Monday, Oct. 31, 1932

College for the Broke

In Virginia's tidewater district, 70 mi. from Washington and 20 mi. down the lazy Rappahannock River from Fredericksburg lies quiet old Port Royal, whose 500 inhabitants go about their unimportant affairs in a setting of faded 18th Century elegance. Port Royal has 60 old buildings, most of them built soon after the Revolutionary War. In their shadow there is genteel marketing, churchgoing, scampering of children. Oldsters gabble of huntin' and fishin', aware that nothing much else has happened there since the conflict which they refer to as the War Between the States. Impecunious, somnolent, dignified, Port Royal would be just the place for a company of scholars with little money but much bookish fervor, and last week that was just what began to assemble there.

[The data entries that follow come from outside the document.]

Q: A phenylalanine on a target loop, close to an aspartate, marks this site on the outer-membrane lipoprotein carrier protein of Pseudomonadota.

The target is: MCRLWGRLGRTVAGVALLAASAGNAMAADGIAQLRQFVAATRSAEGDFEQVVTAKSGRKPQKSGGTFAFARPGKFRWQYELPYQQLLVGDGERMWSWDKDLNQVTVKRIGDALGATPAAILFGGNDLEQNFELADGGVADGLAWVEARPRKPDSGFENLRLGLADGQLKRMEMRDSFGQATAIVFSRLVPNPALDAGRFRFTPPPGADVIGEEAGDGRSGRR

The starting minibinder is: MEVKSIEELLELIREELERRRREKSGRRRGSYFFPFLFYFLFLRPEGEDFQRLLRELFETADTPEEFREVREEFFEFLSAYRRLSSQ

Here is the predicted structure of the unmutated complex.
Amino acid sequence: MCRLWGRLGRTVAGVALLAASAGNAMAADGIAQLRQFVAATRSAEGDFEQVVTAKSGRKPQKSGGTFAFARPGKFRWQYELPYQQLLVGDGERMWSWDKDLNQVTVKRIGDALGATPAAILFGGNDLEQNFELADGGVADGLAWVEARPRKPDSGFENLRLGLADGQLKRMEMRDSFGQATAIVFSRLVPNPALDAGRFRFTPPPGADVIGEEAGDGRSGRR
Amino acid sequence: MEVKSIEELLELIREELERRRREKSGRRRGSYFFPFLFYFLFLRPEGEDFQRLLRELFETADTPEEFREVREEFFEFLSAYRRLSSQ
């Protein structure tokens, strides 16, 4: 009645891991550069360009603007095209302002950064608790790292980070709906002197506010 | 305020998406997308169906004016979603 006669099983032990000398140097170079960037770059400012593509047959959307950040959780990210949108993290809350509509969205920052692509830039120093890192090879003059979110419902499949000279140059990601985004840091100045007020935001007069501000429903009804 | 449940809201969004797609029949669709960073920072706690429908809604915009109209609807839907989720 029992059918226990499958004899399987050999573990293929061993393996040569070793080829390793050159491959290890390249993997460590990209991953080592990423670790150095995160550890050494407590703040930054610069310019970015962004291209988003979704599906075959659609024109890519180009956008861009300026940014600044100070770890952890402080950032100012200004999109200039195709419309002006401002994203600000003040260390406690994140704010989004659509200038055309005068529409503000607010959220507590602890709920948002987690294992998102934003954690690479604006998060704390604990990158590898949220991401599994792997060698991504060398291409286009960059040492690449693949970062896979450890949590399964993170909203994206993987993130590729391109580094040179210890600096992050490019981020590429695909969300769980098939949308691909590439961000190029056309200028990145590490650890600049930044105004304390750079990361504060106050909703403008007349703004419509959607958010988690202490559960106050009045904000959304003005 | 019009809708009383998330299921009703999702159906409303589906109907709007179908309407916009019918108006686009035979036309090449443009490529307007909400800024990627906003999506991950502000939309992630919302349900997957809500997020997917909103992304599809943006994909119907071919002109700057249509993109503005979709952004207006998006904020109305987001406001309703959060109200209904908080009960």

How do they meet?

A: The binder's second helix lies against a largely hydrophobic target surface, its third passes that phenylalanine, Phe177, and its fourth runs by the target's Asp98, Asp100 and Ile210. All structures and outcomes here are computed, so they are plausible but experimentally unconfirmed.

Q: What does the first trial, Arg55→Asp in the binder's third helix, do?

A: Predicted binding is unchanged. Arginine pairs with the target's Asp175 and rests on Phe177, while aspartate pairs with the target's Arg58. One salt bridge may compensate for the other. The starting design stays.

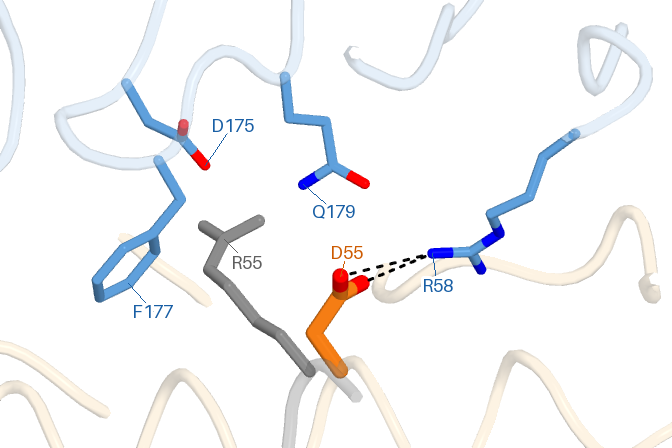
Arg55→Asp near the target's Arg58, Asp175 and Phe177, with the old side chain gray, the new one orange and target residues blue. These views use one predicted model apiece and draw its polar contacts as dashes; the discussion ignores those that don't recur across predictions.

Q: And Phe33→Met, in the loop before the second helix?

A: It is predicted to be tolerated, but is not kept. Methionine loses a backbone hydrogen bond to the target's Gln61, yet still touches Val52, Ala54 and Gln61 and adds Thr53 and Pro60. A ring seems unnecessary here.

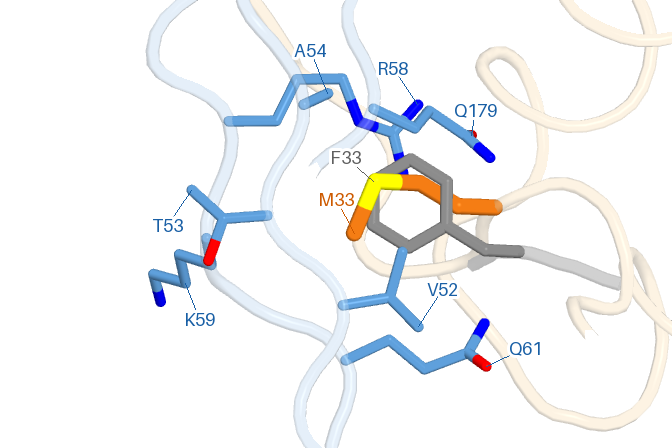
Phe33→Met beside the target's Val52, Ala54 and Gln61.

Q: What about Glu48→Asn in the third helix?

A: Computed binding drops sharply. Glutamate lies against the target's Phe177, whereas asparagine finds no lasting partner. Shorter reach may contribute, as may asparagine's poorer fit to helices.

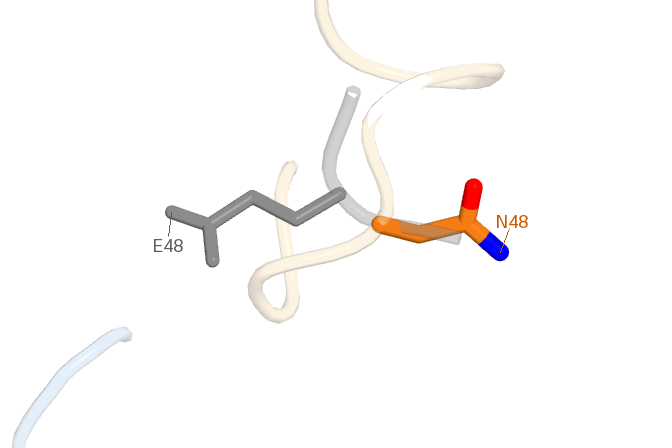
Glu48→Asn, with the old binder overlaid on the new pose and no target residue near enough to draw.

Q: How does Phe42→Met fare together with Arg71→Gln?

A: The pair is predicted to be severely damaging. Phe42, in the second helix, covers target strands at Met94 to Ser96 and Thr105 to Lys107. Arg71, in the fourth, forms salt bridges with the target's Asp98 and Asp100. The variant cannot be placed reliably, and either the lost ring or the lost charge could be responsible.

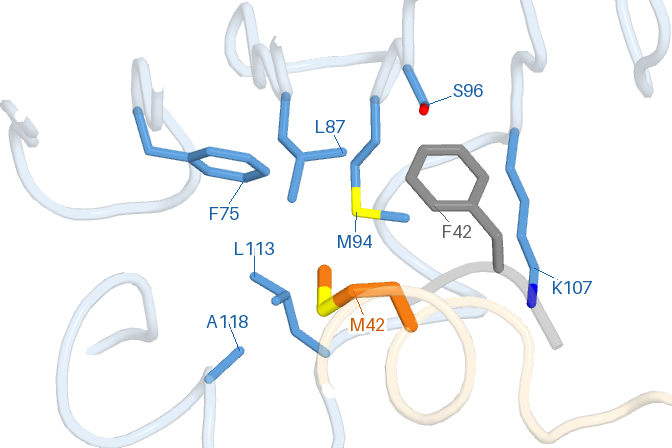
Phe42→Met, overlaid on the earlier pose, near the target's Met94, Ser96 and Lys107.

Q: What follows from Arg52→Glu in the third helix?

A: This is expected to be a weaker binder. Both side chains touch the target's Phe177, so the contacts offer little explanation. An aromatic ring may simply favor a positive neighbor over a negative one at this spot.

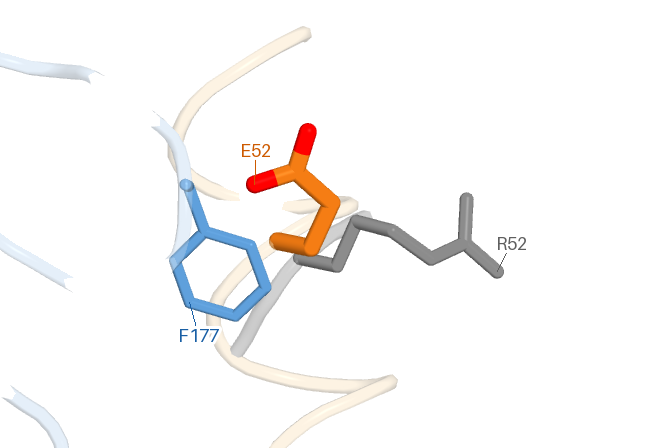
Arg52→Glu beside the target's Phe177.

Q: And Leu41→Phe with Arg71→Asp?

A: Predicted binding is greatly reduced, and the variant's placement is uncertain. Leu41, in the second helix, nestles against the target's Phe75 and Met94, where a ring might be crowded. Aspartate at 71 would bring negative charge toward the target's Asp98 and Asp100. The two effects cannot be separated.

Financial troubles force students out of college. This in turn forces teachers out of jobs. To bring the outs together a "depression college" was announced last month by Dr. Arthur Cheney Clifton Hill Jr., Dartmouth 1925, economics professor 1927-29 at Springfield College (Mass.), staff member last year at Brookings Institution in Washington, where he took his doctorate in economics. Dr. Hill picked Port Royal for his college chiefly because of its proximity to Washington. It was comparatively simple to arrange leases on Port Royal dwellings, two colonial manors with wooded grounds, the old brick Town Hall and an old bank building. These would serve for students' living and eating quarters, lecture rooms, a theatre and a place for Port Royal College's library of 5,000 borrowed volumes. Townspeople agreed to take in roomers for as little as $2.50 per month. By close figuring, Dr. Hall planned to board his students for 36-c- daily, the cost of U. S. Army rations. The faculty would receive for pay only their room & board. Total cost of attendance would come to only $250, whereas $350 or $400 would be a low fee in an established institution. Like the students and faculty at Commonwealth College in Arkansas (where the fee is $120--TIME, Aug. 29), Port Royalites would clean up their rooms, wait on table, wash dishes, help restore some of the ramshackle buildings.

Last week Dr. Hill sent announcements of Port Royal College to a list of male and female students known to be unable to return to other colleges this year. Freshmen would be accepted only in special cases. Total enrollment would be limited to 100. Port Royal offers no degrees, but will give the usual run of courses, with certificates of work done which, it is hoped, other colleges will accredit. It is planned to have a visiting staff of professors from other institutions, private researchers, politicians, journalists, and government workers involuntarily furloughed from Washington. Port Royal's announcement listed 14 instructors, most of them young. With Port Royal's opening set for Nov. 1, Dr. Hill and his associates busied themselves last week getting ready to receive such students as might come to them as impecunious medieval youths did to Anselm, to John Duns Scotus, to Abelard in the rural oratory he called Paraclete.